Well, now the DubWar heads are pounding the concrete streets of NYC, and I finally got a real taste of the style with the party they threw last night.
I didn’t really know what I was getting into, but from some of the mixes I heard on their website, I suspected it might be what’s up.
See, I’ve heard dubstep mixes where I had to suffer through twenty minutes of monotony before I heard a decent dub. Whole sets where I didn’t hear one minute of melody or complexity. I couldn’t even tell whether or not I was listening to different songs because they were all so similar as to be identical. It’s almost as if a lot of the heads in the scene are more concerned with identifying with a genre then they are with making good music - like so many of the purists in the prolific variety of electronic sub-genres.
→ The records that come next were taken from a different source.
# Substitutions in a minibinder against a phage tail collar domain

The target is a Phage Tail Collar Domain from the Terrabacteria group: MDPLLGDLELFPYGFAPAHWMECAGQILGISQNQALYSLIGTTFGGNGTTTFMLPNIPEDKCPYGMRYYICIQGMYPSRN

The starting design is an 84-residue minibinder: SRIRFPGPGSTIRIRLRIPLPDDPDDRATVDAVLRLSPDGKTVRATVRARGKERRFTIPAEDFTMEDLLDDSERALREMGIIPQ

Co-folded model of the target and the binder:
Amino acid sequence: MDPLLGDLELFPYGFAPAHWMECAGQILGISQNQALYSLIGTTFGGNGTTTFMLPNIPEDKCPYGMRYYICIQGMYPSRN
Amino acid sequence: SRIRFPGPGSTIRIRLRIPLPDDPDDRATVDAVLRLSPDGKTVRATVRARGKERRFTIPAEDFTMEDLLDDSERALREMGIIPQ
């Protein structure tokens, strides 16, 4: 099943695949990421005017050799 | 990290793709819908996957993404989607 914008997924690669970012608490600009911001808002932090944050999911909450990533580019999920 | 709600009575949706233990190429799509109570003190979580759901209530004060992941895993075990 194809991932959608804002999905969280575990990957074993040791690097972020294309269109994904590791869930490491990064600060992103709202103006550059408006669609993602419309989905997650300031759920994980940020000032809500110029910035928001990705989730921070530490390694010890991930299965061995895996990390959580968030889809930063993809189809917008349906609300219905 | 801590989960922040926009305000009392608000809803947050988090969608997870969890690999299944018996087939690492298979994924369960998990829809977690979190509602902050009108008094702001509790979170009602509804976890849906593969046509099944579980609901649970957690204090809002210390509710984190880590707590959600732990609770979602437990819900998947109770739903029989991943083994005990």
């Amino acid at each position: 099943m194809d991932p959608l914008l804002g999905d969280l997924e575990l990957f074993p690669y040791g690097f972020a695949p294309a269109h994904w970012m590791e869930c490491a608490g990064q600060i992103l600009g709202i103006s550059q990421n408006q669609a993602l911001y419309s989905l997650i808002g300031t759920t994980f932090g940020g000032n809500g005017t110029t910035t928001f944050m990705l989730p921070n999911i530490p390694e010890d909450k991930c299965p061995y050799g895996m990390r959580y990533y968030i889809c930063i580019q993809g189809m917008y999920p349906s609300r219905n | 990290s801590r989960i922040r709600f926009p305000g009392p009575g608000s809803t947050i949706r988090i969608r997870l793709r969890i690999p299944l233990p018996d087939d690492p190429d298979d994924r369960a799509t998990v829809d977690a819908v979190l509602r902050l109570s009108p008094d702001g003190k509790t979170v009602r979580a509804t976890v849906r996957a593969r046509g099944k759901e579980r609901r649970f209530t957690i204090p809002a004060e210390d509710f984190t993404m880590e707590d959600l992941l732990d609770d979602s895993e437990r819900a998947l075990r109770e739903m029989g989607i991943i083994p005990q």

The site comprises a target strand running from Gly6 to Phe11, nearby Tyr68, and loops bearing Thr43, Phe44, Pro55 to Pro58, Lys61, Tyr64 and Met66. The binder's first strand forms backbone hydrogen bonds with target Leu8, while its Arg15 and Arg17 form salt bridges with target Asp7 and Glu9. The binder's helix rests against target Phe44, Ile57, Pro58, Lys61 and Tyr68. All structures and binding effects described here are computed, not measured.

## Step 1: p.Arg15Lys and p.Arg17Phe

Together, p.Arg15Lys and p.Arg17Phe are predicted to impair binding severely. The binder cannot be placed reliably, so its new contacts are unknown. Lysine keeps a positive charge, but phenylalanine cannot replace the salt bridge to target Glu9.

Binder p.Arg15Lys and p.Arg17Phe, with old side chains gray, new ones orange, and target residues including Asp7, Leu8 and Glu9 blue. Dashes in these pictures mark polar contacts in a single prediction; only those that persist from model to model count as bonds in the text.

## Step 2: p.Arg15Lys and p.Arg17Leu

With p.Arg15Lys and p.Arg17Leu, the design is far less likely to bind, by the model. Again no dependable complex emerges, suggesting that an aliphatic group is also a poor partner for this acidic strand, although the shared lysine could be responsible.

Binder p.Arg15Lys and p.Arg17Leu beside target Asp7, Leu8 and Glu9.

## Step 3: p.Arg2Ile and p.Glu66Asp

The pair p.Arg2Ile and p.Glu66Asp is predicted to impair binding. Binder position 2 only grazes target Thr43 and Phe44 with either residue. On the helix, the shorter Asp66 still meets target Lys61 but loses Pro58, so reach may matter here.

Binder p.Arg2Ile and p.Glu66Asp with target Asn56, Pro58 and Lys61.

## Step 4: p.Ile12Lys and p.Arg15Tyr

But it’s a style that appeals to me with its forward looking attitude, as my man Blackdown is fond of saying, who was present last night. Dubstep caught my interest since I first heard some random snippets of its bomb-raid-like bass and rusty metal electronicness. I’ve been eagerly waiting to find examples of the style that pushed beyond the excessive loopyness and simplicity to attain the title of "music," and DubWar brought that shit.
I’m not sure who I heard - whether it was the Bomb Squad, (the production team behind Public Enemy who performed live last night), Loefah, Dusk & Blackdown, or any number of the resident DJ crew. But I do know that I most definitely came away feelin’ like the music I heard was worth the scraps of cash left in my hole strewn pockets.
DubWar definitely filled the emptiness my fiendin’ for good dubstep caused, but it took more than that to get my sleep deprived ass outta bed and into last night’s freezing wind. It was also the chance to hear this ish on a good system. I wanted the bass to rumble everything around me like the subway. And dudes did their best to provide.
Unfortunately, the police showed up and made them turn it down.
Killed the whole night.
In fact, the whole club - called Love, of all things - was hurtin’. The place was underground, and after you entered, you descended a flight of stairs that looked like a five year old’s idea of hell, what with its black light toy graffiti, grimy corners and all. They had this lounge that was pretty fly, with two open stories of loft spaces that held beds inside little caves. But the whole area was damp from this waterfall that took up a big part of the room. I couldn’t help but think about how bad the mold looked once you turned the lights on. Besides the water, you couldn’t really hear the music in there either. The only speakers were on the dance floor, and there were none in any of the other rooms.
Six dollars for a Red Bull with no alcohol? Riiiiight.
If this night is going to blow up, they’ll have to find a new spot. But keep your eyes on the DubWar cypher, ‘cuz they just might bring the fifteenth British Invasion.